Seja qual for o vencedor, deve prevalecer em ambos os lados da fronteira a visão pragmática de que Argentina e Brasil têm de nutrir relações saudáveis de Estado, sem que preferências pessoais ou antipatias de governantes de ocasião preponderem. A diplomacia profissional dos dois países terá de agir em especial no caso de uma vitória de Milei. O candidato, também tachado como extrema direita, já fez diversas menções depreciativas ao presidente Luiz Inácio Lula da Silva. É notório e público que o PT e o governo petista têm preferência por Massa. O próprio ministro de Relações Institucionais, Alexandre Padilha, comemorou a vitória do peronista no primeiro turno em manifestação em rede social.
Se Milei vencer, caberá ao governo brasileiro reconhecer a opção legítima do eleitor argentino, prestar os cumprimentos protocolares e, em seguida, mostrar-se aberto à colaboração. Até por isso, seria aconselhável que, nas próximas semanas, membros da gestão petista tenham uma postura sóbria nas manifestações sobre o pleito do país vizinho, de forma que não pareça interferência e signifique maior dificuldade posterior para construir pontes.
Da mesma forma, seria desejável que Milei deixasse para trás agressões verbais em relação ao governo brasileiro e, com o tempo, os arroubos - como a promessa de tirar a Argentina do Mercosul - mostrem-se episódios superados, frutos do calor da campanha.
Caso o comportamento incendiário se materialize em uma gestão belicosa, os bombeiros diplomáticos terão trabalho redobrado. São considerações, claro, na hipótese de o deputado que se diz anarcocapitalista assumir a Casa Rosada. Na possiblidade de vitória de Massa, o atual ministro da Economia que no cargo não conseguiu chegar perto de debelar a crise, as relações fluirão com naturalidade.
Brasil e Argentina são nações com interesses comuns e devem preservar a busca pela cooperação e pela integração regional, dentro ou fora do âmbito formal do Mercosul. A proximidade geográfica, os laços culturais e o histórico de relações econômicas são vínculos a serem fortalecidos. O país perde com uma Argentina enfraquecida e desesperançada, como está hoje.

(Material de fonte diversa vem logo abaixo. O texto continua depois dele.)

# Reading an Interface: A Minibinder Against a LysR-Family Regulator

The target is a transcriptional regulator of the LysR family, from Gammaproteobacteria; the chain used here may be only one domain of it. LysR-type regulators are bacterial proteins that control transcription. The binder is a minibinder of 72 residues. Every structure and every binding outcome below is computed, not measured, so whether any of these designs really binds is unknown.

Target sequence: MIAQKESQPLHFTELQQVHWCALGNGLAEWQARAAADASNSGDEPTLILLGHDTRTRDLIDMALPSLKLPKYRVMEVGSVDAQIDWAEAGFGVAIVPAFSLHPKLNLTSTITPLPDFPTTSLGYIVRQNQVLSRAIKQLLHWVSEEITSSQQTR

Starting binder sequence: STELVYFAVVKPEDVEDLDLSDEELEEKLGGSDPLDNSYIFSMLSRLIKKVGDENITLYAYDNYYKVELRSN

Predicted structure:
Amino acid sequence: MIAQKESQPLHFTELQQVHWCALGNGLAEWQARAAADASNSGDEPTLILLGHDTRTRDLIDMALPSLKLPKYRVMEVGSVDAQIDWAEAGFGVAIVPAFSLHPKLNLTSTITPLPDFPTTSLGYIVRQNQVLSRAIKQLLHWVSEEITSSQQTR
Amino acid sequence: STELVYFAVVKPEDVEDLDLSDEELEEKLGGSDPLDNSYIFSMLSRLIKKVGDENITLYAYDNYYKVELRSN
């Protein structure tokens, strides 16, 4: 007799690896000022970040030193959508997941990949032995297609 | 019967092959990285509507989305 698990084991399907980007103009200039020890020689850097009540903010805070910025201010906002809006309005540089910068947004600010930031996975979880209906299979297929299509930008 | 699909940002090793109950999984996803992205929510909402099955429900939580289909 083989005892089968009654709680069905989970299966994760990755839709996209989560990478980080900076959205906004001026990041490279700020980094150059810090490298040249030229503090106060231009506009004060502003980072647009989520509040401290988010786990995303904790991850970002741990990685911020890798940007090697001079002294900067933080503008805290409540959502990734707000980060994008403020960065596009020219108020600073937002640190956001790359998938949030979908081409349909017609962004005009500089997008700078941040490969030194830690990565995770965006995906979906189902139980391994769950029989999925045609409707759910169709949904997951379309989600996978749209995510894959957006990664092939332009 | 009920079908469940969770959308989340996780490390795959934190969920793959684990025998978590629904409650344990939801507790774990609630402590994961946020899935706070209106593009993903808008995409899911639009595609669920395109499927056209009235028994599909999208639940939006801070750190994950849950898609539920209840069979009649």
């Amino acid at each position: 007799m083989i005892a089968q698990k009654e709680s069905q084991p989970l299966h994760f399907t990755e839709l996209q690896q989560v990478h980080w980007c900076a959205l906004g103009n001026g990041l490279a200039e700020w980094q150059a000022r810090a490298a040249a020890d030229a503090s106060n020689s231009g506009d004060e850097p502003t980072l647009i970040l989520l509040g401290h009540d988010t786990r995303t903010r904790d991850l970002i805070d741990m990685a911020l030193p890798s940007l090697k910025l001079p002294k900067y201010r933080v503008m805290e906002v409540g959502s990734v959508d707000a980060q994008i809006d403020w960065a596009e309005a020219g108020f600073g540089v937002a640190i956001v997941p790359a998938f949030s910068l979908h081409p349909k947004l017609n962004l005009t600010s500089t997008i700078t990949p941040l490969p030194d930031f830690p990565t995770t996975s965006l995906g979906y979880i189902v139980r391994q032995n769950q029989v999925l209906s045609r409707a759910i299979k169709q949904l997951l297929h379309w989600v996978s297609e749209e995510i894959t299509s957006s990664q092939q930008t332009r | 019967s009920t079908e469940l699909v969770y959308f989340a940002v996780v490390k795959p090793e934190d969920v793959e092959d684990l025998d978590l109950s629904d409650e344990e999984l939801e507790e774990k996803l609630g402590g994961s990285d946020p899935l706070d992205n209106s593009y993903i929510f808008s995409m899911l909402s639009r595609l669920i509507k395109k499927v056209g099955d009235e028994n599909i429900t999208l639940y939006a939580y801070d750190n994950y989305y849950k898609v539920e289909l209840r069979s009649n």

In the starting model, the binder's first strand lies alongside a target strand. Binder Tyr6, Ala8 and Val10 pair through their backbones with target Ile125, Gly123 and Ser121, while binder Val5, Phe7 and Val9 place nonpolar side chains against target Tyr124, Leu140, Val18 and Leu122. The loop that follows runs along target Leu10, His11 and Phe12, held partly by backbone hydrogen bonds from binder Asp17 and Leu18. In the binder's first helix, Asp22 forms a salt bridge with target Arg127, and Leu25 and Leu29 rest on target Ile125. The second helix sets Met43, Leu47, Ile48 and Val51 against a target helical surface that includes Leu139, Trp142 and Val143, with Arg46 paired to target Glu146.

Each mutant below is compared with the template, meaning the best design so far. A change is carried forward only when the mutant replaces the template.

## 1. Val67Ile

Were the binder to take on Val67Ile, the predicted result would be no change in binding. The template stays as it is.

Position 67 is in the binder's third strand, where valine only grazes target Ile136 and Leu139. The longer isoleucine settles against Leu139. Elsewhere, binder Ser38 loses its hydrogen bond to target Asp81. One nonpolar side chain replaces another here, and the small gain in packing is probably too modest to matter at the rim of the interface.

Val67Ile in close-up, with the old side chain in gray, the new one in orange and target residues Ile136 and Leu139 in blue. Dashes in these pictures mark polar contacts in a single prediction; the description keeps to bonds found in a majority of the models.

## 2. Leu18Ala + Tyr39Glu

A recíproca é verdadeira. Independentemente do desfecho da eleição no próximo mês, os brasileiros devem desejar que o próximo governo argentino, após o fracasso de sucessivas administrações, consiga domar a inflação e recobrar as forças de sua economia. Seria uma reviravolta amplamente positiva para o Brasil e, em particular, para o Rio Grande do Sul, devido às afinidades ainda mais nítidas. A nação lindeira, afinal, é a terceira maior parceira comercial do país e a segunda do Estado.